From the line holding "Y58H beside target" to the final line of the entries, set down each line exactly, including both, and nothing more.

-----

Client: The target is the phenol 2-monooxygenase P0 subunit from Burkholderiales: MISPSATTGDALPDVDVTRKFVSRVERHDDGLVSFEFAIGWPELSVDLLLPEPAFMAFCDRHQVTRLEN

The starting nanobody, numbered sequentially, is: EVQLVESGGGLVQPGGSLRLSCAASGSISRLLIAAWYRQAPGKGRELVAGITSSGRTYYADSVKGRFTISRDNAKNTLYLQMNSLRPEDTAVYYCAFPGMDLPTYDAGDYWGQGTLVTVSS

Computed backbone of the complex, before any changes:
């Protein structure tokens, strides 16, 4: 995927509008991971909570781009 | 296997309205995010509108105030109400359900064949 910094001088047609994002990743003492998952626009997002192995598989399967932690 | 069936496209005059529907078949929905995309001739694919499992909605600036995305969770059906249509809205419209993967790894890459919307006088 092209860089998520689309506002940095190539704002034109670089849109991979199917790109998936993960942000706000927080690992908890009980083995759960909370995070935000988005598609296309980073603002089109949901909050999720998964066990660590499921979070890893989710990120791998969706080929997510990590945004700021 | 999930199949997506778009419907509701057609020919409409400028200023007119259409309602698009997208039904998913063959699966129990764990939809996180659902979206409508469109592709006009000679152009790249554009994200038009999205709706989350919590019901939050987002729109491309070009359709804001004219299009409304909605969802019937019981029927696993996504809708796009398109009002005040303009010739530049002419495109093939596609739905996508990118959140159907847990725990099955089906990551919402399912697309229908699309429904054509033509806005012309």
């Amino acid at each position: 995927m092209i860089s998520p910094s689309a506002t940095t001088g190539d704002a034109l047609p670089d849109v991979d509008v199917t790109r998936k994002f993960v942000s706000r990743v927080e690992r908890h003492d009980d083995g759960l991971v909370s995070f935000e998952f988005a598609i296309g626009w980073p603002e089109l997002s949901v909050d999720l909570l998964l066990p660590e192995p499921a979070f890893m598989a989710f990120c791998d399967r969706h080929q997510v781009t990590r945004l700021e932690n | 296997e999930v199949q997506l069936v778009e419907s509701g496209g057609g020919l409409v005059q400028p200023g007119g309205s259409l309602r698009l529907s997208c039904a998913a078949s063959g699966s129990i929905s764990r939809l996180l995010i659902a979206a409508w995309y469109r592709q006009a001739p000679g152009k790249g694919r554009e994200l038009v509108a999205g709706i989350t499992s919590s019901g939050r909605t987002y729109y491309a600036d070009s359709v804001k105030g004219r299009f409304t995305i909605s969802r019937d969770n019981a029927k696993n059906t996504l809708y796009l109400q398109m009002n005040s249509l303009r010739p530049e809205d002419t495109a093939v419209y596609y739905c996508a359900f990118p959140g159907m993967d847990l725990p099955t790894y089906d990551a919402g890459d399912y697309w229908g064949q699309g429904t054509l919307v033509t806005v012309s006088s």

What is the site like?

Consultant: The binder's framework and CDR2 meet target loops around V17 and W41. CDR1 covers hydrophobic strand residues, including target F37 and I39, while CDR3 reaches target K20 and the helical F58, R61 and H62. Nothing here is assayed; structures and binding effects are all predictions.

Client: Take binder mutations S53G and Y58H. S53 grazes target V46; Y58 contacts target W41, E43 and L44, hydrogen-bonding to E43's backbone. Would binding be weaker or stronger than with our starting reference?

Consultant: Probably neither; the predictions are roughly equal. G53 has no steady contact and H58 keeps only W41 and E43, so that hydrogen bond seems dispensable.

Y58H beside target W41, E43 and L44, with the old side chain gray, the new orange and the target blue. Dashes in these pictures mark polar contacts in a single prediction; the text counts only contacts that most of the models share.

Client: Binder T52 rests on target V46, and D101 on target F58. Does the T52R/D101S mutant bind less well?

-----

» OUTPUT BELOW:
Y58H beside target W41, E43 and L44, with the old side chain gray, the new orange and the target blue. Dashes in these pictures mark polar contacts in a single prediction; the text counts only contacts that most of the models share.

Client: Binder T52 rests on target V46, and D101 on target F58. Does the T52R/D101S mutant bind less well?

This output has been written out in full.